Canadian Prime Minister Mark Carney told reporters he stood by his Davos speech denouncing superpowers without constraints, after a Trump official said he backtracked “aggressively” during a call with US President Donald Trump.
“To be absolutely clear, and I told the president, I meant what I said in Davos,” Carney said Tuesday, confirming that he and Trump had spoken on the phone.
U.S. Treasury Secretary Scott Bessent told Fox News on Monday that Carney was “very aggressively” walking back some remarks made to Trump.
Carney made headlines around the world with his Davos speech, in which he indirectly criticized the US president for a “rupture” in the post-war world order.
Trump responded in his own Davos speech the next day by saying that “Canada lives because of the United States.”
Speaking to reporters in Ottawa on Tuesday, Carney denied that Bessent remembered the phone call.
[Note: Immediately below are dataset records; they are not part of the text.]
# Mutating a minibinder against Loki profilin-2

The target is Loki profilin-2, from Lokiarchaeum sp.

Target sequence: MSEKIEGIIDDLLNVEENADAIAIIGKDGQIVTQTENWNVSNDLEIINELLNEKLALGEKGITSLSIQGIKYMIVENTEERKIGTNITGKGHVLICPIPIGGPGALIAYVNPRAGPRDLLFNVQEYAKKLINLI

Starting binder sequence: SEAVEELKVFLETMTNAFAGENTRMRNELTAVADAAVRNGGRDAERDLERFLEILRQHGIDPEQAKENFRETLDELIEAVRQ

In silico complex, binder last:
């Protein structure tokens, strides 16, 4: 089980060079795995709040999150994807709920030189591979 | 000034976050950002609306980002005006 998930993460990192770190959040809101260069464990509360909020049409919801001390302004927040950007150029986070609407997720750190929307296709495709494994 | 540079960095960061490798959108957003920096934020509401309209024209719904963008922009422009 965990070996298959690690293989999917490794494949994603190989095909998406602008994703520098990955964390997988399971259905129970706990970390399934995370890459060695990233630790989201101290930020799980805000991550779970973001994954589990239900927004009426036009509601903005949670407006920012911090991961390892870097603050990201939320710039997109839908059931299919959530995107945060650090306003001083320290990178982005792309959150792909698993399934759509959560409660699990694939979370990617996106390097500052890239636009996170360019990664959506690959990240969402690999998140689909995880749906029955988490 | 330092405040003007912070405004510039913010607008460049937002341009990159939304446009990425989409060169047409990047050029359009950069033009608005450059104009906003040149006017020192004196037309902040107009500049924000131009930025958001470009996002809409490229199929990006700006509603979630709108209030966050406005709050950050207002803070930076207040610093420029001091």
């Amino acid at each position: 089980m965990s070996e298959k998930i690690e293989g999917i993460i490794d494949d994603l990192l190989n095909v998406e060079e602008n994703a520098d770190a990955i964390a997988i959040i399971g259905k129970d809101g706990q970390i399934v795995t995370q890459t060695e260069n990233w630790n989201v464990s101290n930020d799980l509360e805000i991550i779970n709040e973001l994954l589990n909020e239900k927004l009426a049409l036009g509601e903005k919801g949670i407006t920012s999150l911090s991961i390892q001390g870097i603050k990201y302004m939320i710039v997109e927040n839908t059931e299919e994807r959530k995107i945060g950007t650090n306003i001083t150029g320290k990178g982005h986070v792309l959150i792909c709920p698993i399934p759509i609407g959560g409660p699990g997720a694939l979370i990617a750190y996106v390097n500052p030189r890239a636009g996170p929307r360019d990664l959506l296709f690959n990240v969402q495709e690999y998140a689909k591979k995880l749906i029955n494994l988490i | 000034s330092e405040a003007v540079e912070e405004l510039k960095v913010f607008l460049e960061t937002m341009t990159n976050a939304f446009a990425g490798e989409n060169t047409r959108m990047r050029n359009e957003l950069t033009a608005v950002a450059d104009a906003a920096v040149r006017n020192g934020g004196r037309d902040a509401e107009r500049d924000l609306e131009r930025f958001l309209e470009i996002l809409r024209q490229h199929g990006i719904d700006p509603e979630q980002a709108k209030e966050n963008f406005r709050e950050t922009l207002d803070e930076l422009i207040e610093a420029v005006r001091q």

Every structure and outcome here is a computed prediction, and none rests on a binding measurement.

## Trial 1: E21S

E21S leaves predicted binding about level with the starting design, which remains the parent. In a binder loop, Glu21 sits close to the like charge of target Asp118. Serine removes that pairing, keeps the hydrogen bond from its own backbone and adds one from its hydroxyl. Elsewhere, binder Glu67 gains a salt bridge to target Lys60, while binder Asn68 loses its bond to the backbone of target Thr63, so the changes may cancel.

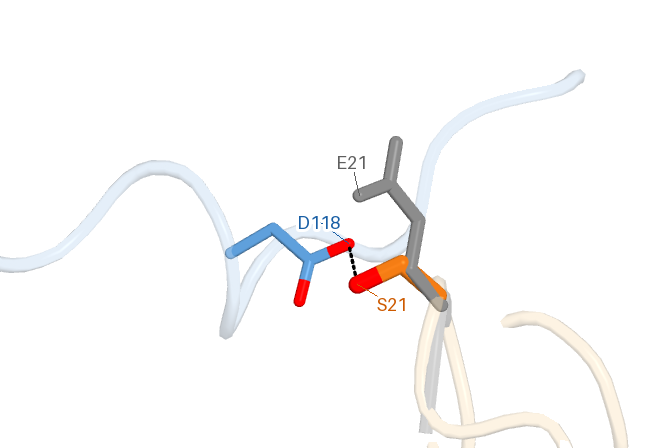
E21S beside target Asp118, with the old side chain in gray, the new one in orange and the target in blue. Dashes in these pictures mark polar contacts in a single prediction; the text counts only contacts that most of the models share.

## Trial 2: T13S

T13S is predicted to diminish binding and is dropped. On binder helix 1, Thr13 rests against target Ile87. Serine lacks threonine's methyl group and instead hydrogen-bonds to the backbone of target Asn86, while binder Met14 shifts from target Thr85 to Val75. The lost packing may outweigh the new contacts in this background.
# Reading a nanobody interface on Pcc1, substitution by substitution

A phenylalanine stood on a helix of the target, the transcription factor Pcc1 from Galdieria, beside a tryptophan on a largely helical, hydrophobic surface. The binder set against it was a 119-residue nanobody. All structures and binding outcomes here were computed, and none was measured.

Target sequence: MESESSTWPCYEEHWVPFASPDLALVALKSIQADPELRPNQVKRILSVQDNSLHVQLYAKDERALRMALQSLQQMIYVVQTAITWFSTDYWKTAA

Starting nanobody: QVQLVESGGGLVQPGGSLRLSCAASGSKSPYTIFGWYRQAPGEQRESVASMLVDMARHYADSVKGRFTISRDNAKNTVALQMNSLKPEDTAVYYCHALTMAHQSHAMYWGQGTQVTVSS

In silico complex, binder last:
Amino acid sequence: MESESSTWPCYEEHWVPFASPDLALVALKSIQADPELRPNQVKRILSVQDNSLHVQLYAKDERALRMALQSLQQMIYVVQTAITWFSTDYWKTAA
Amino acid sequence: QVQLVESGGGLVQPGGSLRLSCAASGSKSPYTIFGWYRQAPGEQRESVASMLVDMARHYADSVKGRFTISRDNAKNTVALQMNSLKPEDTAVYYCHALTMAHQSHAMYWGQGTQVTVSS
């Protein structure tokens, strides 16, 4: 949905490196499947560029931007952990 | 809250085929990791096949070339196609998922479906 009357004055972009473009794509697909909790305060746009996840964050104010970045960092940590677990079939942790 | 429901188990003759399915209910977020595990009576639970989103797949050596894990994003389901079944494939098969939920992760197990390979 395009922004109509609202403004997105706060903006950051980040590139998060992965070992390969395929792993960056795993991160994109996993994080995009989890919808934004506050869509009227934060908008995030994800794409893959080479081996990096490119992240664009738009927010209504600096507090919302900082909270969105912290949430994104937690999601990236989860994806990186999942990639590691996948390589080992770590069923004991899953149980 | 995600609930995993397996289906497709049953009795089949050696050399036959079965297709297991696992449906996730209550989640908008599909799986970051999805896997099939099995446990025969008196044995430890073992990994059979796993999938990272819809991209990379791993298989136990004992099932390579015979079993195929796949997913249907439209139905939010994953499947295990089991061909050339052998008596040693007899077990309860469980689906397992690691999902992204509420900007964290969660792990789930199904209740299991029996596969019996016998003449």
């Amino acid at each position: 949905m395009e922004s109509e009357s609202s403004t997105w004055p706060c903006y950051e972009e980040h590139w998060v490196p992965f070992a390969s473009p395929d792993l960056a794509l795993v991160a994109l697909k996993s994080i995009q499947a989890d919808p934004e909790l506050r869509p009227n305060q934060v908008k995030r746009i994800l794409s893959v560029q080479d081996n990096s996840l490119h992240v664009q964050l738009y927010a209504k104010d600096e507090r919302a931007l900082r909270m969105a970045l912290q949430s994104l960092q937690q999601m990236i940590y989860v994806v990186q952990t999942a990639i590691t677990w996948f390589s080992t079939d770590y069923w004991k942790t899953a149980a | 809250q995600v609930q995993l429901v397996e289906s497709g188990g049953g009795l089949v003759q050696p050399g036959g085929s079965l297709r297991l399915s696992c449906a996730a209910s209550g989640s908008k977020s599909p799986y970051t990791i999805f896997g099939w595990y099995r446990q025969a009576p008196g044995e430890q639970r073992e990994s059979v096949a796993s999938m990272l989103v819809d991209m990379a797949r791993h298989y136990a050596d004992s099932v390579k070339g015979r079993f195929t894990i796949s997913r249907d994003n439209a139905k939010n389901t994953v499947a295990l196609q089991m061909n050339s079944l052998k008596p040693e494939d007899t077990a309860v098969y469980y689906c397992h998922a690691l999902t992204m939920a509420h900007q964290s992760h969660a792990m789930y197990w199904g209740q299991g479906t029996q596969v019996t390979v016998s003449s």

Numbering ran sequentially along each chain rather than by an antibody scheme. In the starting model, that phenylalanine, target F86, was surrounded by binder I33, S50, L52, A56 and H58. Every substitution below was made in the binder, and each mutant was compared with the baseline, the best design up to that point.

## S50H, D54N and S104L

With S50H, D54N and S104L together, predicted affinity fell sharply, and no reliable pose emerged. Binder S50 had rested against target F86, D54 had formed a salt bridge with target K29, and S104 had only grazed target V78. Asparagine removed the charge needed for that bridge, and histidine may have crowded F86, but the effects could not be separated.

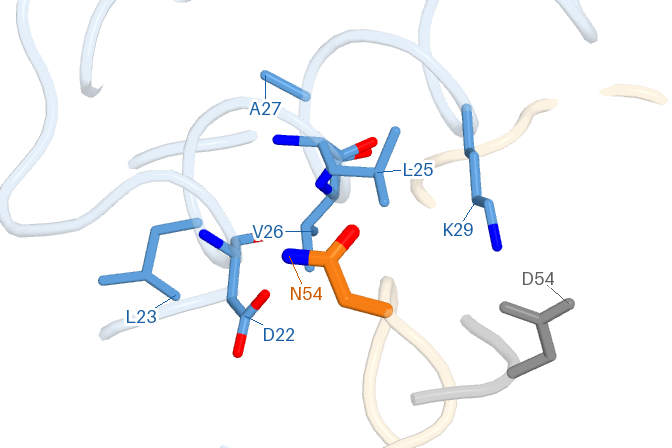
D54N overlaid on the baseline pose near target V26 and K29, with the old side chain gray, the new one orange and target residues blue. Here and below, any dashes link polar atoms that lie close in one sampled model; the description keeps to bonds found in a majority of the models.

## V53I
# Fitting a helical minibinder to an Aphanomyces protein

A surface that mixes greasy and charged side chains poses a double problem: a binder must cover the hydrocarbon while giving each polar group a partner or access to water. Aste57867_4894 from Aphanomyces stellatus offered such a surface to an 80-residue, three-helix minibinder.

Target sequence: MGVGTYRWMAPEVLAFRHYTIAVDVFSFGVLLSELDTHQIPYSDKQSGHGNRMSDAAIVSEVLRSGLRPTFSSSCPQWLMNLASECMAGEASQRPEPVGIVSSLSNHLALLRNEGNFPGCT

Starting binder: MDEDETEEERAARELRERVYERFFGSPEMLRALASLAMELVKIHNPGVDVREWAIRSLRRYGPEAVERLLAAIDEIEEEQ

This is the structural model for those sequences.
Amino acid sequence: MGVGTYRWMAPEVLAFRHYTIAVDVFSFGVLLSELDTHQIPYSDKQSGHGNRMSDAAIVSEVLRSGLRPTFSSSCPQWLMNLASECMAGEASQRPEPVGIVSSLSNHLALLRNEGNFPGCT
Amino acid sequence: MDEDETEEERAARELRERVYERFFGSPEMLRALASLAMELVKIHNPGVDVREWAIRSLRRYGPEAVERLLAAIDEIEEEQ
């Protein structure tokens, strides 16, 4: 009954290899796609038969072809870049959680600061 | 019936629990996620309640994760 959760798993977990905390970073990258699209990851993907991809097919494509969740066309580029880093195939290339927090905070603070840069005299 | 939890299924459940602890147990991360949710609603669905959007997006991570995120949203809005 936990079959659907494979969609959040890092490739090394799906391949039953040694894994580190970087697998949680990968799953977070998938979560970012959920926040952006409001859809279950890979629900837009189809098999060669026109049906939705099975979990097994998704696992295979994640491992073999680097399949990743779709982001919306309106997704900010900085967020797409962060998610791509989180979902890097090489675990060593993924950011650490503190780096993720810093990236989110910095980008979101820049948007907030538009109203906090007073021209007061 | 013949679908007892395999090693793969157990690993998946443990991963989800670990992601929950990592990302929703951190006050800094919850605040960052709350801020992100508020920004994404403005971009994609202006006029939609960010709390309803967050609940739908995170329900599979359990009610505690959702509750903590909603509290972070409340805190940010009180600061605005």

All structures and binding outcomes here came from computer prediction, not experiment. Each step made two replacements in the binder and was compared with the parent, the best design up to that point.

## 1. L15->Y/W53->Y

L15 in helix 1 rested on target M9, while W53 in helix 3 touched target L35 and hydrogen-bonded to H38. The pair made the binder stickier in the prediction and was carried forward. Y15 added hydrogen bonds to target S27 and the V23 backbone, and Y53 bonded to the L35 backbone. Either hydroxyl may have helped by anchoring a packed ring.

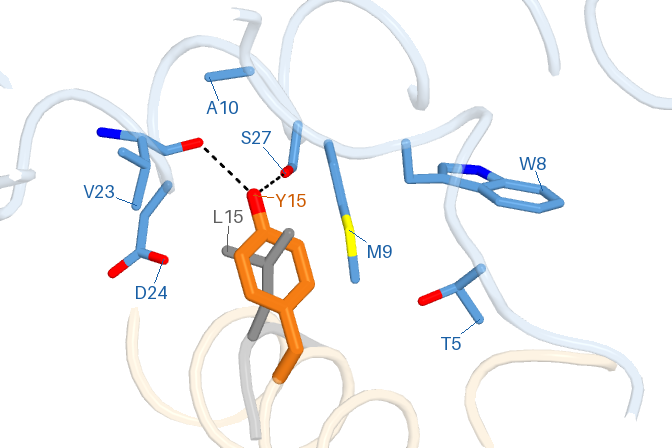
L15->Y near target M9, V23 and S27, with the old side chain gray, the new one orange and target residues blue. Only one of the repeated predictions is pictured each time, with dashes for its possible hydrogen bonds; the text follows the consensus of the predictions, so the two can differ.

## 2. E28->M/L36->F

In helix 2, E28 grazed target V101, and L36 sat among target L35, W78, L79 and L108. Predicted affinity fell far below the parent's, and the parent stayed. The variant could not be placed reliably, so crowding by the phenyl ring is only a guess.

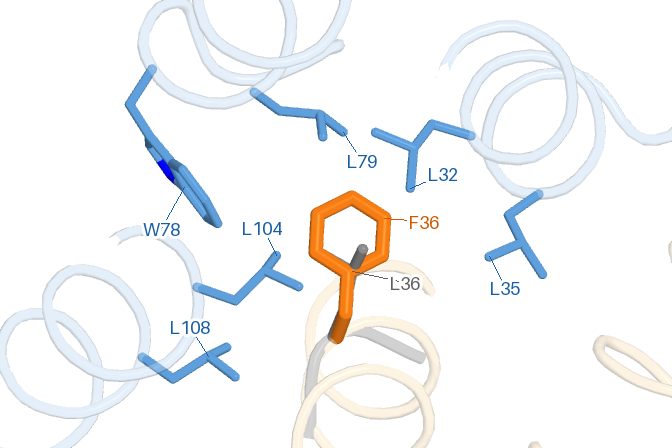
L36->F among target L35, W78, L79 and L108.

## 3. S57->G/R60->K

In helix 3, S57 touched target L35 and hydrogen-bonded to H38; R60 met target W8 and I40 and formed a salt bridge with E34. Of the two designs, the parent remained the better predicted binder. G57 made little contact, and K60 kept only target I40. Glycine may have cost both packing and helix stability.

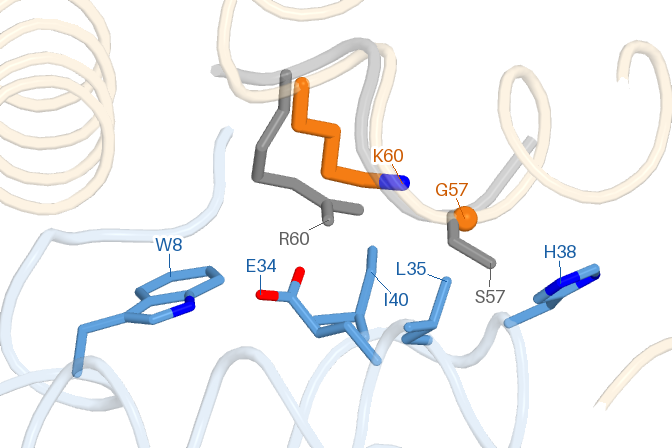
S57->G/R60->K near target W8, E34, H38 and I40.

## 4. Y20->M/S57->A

He added that it was the US president who called him on Monday and that the two men had “a very good conversation on a wide range of topics”, including Ukraine, Venezuela, Arctic security and the recent trade deal between Canada and China.
Carney said the two also discussed the USMCA, a free trade agreement between Canada, the United States and Mexico that is up for a mandatory review later this year.
Carney said his Davos speech made clear that “Canada was the first country to understand the shift in U.S. trade policy initiated by (Trump), and we are responding to it.”
He added that the president understood Canada’s position.
In Monday’s Fox News interview, Bessent criticized Canada’s decision to negotiate a trade deal with China. He added that he was “not sure what the Prime Minister was thinking” during his speech in Davos.
“Canada depends on the United States,” Bessent said. “There is far more north-south trade than there could be east-west trade.”
“The Prime Minister should do what is best for the Canadian people rather than trying to promote his globalist agenda,” added the Treasury Secretary.
His remarks come after Trump threatened Canada with 100 per cent tariffs on its products if it allowed Chinese products to flow freely to the United States, thereby bypassing the taxes.
The deal between Ottawa and Beijing would reduce levies on Canadian canola oil from 85% to 15% by March, while Canada would tax a limited number of Chinese electric vehicles, or EVs, at the most favored nation rate, 6.1% – down from 100%.
Carney said Canada was not seeking a free trade deal with China and had “never” considered such a possibility.
Speaking to reporters on Monday, Carney added that he believed Trump’s latest tariff threat was a negotiating tactic ahead of the USMCA negotiations.
“The president is a strong negotiator, and I think some of these comments and positions need to be seen in a broader context,” he said.